* **ABOUT THIS TASK**
If a line in the entries includes "design", show that line.

● ● ● ● ● ● ●

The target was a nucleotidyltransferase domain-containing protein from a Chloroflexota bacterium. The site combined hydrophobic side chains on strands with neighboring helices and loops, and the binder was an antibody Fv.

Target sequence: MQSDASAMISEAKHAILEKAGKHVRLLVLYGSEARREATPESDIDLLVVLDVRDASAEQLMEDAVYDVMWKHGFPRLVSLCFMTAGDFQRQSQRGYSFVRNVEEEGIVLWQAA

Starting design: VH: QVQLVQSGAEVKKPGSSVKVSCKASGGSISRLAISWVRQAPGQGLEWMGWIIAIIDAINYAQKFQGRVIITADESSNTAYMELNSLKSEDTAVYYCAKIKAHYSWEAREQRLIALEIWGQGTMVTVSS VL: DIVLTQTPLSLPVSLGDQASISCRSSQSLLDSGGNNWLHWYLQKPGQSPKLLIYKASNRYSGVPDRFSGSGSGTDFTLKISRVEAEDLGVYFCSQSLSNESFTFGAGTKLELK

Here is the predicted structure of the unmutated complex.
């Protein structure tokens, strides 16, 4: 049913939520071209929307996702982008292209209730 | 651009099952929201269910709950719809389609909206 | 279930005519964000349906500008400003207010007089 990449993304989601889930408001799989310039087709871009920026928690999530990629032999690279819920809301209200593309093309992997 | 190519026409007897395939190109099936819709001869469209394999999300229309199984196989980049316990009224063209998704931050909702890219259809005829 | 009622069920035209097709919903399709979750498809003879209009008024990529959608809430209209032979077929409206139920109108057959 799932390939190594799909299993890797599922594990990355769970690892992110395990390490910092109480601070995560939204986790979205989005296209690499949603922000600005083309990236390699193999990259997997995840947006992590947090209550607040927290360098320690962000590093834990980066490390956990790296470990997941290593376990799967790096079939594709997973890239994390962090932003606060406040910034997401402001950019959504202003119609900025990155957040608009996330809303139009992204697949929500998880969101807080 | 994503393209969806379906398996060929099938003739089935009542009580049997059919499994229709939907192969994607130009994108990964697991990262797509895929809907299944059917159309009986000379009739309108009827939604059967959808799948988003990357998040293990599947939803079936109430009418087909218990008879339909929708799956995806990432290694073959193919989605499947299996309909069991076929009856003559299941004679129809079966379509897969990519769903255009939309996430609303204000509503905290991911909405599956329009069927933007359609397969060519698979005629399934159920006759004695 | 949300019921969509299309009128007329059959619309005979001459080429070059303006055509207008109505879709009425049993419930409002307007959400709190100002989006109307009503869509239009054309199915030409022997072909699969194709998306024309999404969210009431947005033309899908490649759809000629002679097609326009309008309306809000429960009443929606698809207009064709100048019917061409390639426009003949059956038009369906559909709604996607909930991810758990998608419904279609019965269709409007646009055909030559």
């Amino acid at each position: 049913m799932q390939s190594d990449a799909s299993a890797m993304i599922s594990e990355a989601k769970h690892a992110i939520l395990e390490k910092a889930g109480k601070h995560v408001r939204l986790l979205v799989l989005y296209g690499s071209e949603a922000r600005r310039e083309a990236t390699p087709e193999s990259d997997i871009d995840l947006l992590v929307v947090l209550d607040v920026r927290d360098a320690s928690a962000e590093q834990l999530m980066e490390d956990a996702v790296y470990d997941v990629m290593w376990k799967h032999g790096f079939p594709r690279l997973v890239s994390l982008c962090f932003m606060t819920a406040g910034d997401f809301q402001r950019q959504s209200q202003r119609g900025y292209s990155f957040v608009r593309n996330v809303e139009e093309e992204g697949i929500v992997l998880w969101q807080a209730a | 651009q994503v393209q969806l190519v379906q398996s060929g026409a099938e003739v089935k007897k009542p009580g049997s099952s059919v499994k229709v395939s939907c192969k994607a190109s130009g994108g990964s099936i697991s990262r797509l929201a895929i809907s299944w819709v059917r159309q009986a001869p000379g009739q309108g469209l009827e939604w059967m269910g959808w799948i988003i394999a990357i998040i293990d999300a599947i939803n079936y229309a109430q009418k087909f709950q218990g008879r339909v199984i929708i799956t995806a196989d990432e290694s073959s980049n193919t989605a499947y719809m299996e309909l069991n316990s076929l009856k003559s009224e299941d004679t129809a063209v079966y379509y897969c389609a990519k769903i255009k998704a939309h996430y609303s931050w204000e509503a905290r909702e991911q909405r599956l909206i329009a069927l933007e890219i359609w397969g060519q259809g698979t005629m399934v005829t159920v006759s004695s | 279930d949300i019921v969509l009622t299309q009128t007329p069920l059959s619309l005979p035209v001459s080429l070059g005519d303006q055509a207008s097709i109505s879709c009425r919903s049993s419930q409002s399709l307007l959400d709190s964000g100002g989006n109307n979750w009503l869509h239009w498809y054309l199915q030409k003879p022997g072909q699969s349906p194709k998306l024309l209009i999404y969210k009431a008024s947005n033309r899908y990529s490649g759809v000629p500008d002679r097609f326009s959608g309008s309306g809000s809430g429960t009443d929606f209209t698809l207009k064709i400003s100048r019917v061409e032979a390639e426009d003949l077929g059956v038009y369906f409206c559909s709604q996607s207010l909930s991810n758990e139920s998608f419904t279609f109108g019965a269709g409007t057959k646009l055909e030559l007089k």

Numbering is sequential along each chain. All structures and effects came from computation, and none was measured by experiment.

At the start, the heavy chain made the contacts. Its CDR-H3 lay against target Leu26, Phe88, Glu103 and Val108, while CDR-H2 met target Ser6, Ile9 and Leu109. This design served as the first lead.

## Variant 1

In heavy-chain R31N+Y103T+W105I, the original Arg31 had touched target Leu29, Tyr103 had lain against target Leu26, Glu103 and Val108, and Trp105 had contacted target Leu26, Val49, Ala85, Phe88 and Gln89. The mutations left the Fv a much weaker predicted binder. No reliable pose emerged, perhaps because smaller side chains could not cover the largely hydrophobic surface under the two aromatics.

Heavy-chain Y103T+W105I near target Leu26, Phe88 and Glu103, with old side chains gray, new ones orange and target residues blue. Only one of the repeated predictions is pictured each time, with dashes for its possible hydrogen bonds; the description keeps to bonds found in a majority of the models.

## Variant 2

● ● ● ● ● ● ●

* **RESULT FOR THIS EXERCISE**
Starting design: VH: QVQLVQSGAEVKKPGSSVKVSCKASGGSISRLAISWVRQAPGQGLEWMGWIIAIIDAINYAQKFQGRVIITADESSNTAYMELNSLKSEDTAVYYCAKIKAHYSWEAREQRLIALEIWGQGTMVTVSS VL: DIVLTQTPLSLPVSLGDQASISCRSSQSLLDSGGNNWLHWYLQKPGQSPKLLIYKASNRYSGVPDRFSGSGSGTDFTLKISRVEAEDLGVYFCSQSLSNESFTFGAGTKLELK
At the start, the heavy chain made the contacts. Its CDR-H3 lay against target Leu26, Phe88, Glu103 and Val108, while CDR-H2 met target Ser6, Ile9 and Leu109. This design served as the first lead.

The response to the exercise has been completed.